• Records drawn from a dataset:
═══
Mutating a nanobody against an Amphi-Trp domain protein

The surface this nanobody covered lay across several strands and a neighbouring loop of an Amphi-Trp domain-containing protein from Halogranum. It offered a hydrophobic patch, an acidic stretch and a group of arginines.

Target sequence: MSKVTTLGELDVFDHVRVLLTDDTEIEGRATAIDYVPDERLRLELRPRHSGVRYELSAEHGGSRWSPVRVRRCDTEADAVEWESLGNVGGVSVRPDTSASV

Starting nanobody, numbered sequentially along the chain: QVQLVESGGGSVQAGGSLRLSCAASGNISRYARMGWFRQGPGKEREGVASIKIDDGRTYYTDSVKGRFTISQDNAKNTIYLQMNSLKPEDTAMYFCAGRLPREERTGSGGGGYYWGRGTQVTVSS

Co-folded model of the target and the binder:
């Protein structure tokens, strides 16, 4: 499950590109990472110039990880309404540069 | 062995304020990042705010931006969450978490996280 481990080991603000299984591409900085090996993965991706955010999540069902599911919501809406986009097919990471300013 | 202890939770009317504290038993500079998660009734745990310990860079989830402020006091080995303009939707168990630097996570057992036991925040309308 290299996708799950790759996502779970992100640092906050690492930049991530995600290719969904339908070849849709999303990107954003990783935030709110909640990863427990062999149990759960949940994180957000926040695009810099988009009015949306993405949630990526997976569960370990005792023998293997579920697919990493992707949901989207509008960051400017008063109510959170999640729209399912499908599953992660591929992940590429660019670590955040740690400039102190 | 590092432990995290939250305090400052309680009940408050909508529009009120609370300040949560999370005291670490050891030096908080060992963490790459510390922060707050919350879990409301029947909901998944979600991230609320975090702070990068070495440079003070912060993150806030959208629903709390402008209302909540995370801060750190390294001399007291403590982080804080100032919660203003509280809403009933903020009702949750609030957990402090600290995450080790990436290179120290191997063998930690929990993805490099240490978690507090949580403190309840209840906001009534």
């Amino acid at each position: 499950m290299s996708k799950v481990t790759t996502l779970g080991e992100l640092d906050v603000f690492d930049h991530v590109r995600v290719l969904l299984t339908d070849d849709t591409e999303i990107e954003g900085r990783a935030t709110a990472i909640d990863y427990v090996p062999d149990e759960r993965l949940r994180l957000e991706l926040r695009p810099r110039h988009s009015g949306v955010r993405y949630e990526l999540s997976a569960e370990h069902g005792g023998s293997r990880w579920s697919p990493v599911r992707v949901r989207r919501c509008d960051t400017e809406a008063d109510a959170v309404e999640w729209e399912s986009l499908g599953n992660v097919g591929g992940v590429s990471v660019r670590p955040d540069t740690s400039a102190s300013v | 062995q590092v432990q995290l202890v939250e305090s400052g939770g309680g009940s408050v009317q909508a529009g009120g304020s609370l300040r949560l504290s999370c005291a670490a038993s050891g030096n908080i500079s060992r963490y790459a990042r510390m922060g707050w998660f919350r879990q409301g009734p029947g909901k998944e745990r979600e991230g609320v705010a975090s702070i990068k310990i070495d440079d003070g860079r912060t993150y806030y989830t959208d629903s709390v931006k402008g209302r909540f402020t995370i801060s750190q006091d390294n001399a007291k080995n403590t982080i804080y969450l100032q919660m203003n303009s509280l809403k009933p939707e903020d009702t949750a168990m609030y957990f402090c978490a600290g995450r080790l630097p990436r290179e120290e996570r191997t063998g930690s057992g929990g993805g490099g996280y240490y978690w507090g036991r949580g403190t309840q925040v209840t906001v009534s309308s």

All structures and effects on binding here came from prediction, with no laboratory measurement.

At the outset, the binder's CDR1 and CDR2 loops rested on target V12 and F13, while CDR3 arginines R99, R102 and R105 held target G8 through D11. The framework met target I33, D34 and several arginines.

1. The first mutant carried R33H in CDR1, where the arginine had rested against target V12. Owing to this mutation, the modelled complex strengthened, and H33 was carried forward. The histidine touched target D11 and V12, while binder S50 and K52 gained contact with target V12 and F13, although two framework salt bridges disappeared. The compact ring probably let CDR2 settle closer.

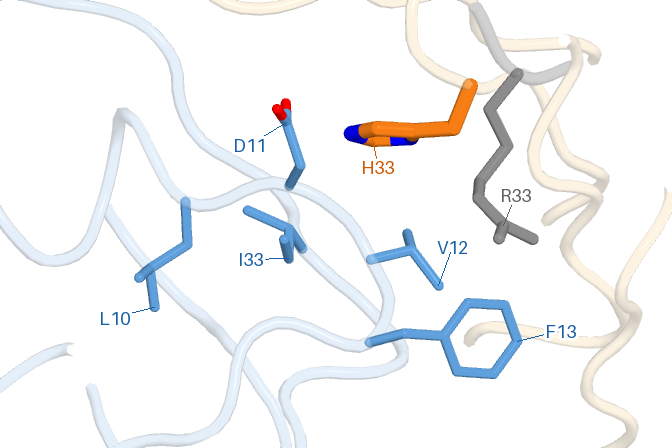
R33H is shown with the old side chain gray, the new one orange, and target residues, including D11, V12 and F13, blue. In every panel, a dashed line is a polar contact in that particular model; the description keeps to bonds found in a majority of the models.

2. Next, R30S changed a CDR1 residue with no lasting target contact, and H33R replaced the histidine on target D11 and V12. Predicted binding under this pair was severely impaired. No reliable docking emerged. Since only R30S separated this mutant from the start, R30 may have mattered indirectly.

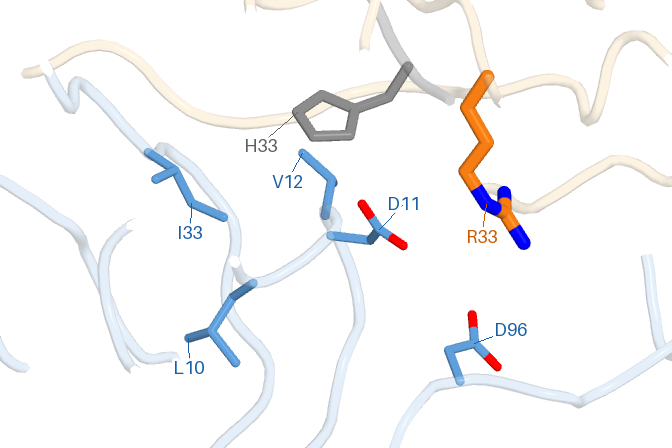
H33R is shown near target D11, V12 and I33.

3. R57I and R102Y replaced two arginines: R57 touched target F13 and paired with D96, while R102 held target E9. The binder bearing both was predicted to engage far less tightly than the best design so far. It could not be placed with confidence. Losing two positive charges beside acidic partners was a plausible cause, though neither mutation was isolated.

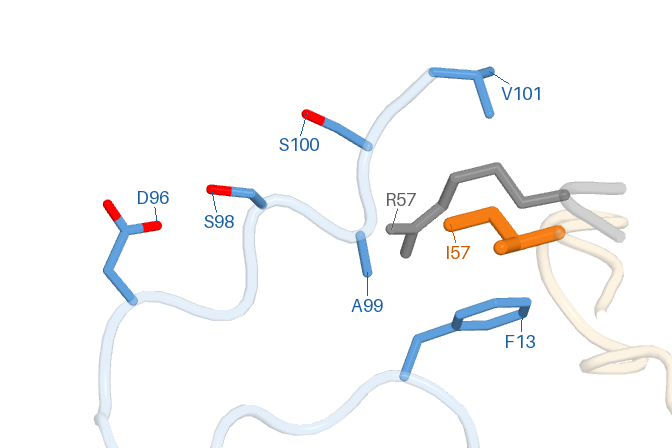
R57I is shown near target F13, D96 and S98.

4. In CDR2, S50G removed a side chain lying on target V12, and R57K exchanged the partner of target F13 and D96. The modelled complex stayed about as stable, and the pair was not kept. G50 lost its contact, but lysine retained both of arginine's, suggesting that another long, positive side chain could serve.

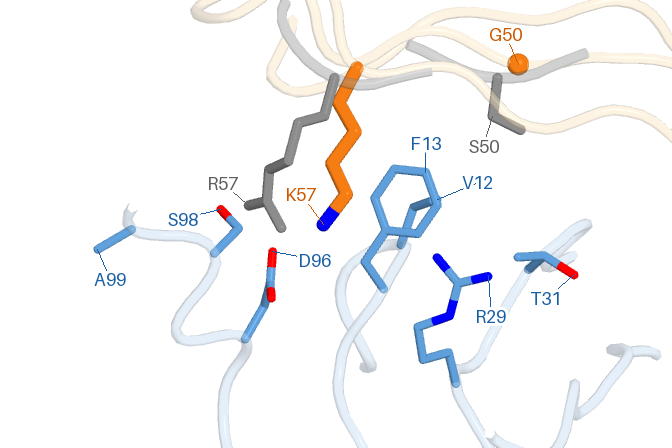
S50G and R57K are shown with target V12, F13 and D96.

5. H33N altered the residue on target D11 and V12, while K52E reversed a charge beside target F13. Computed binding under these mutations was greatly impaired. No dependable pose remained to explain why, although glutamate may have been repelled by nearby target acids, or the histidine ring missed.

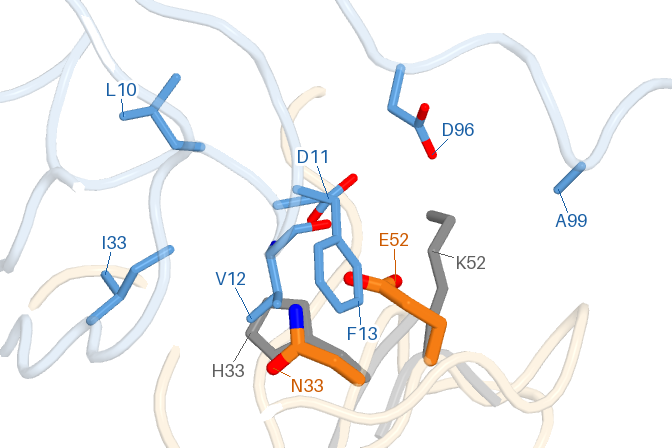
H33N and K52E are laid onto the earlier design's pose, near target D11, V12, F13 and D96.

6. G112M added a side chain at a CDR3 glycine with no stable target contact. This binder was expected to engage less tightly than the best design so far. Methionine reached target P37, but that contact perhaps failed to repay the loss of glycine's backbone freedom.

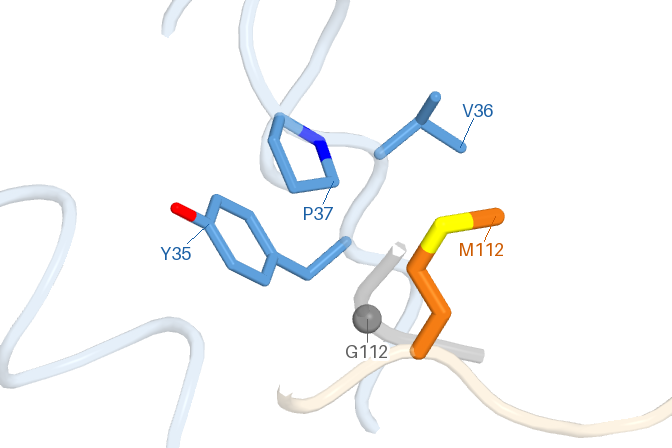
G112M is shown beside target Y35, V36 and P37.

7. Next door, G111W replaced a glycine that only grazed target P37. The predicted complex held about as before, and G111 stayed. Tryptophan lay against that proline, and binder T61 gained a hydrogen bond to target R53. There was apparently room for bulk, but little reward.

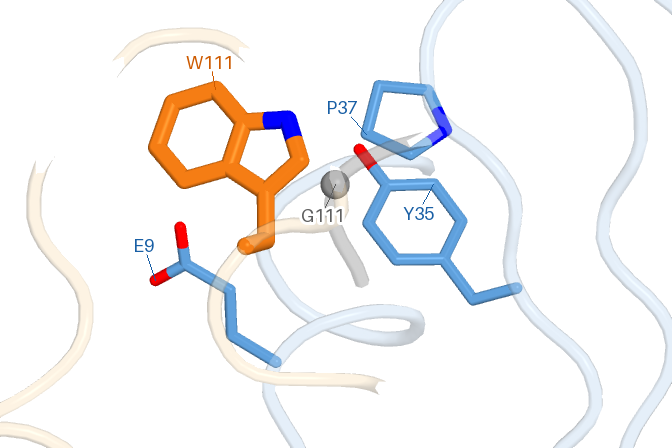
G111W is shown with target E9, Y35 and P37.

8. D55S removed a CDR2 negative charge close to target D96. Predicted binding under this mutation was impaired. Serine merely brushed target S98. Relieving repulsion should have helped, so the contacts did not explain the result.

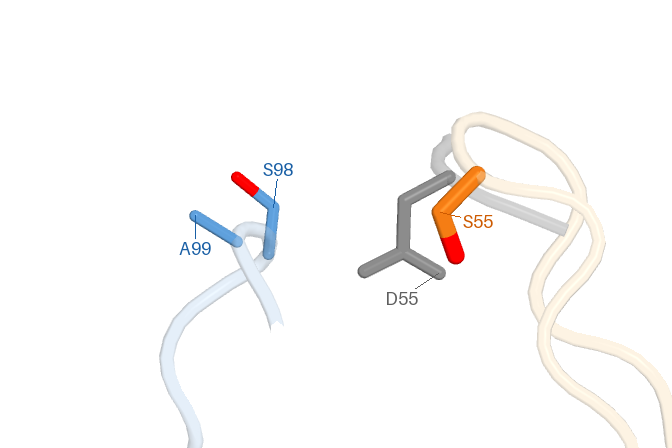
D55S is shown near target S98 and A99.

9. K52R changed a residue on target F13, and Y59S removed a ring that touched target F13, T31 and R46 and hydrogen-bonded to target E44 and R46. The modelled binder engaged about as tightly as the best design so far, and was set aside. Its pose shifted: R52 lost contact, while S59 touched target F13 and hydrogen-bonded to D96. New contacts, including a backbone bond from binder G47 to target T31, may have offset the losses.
═══
• DIRECTIONS: Your answer must be exactly the lines from the one with "7. Next door, G111W" through the last line of the entries, both included, with no pictures; please add nothing else.

• EXERCISE RESPONSE:
7. Next door, G111W replaced a glycine that only grazed target P37. The predicted complex held about as before, and G111 stayed. Tryptophan lay against that proline, and binder T61 gained a hydrogen bond to target R53. There was apparently room for bulk, but little reward.

G111W is shown with target E9, Y35 and P37.

8. D55S removed a CDR2 negative charge close to target D96. Predicted binding under this mutation was impaired. Serine merely brushed target S98. Relieving repulsion should have helped, so the contacts did not explain the result.

D55S is shown near target S98 and A99.

9. K52R changed a residue on target F13, and Y59S removed a ring that touched target F13, T31 and R46 and hydrogen-bonded to target E44 and R46. The modelled binder engaged about as tightly as the best design so far, and was set aside. Its pose shifted: R52 lost contact, while S59 touched target F13 and hydrogen-bonded to D96. New contacts, including a backbone bond from binder G47 to target T31, may have offset the losses.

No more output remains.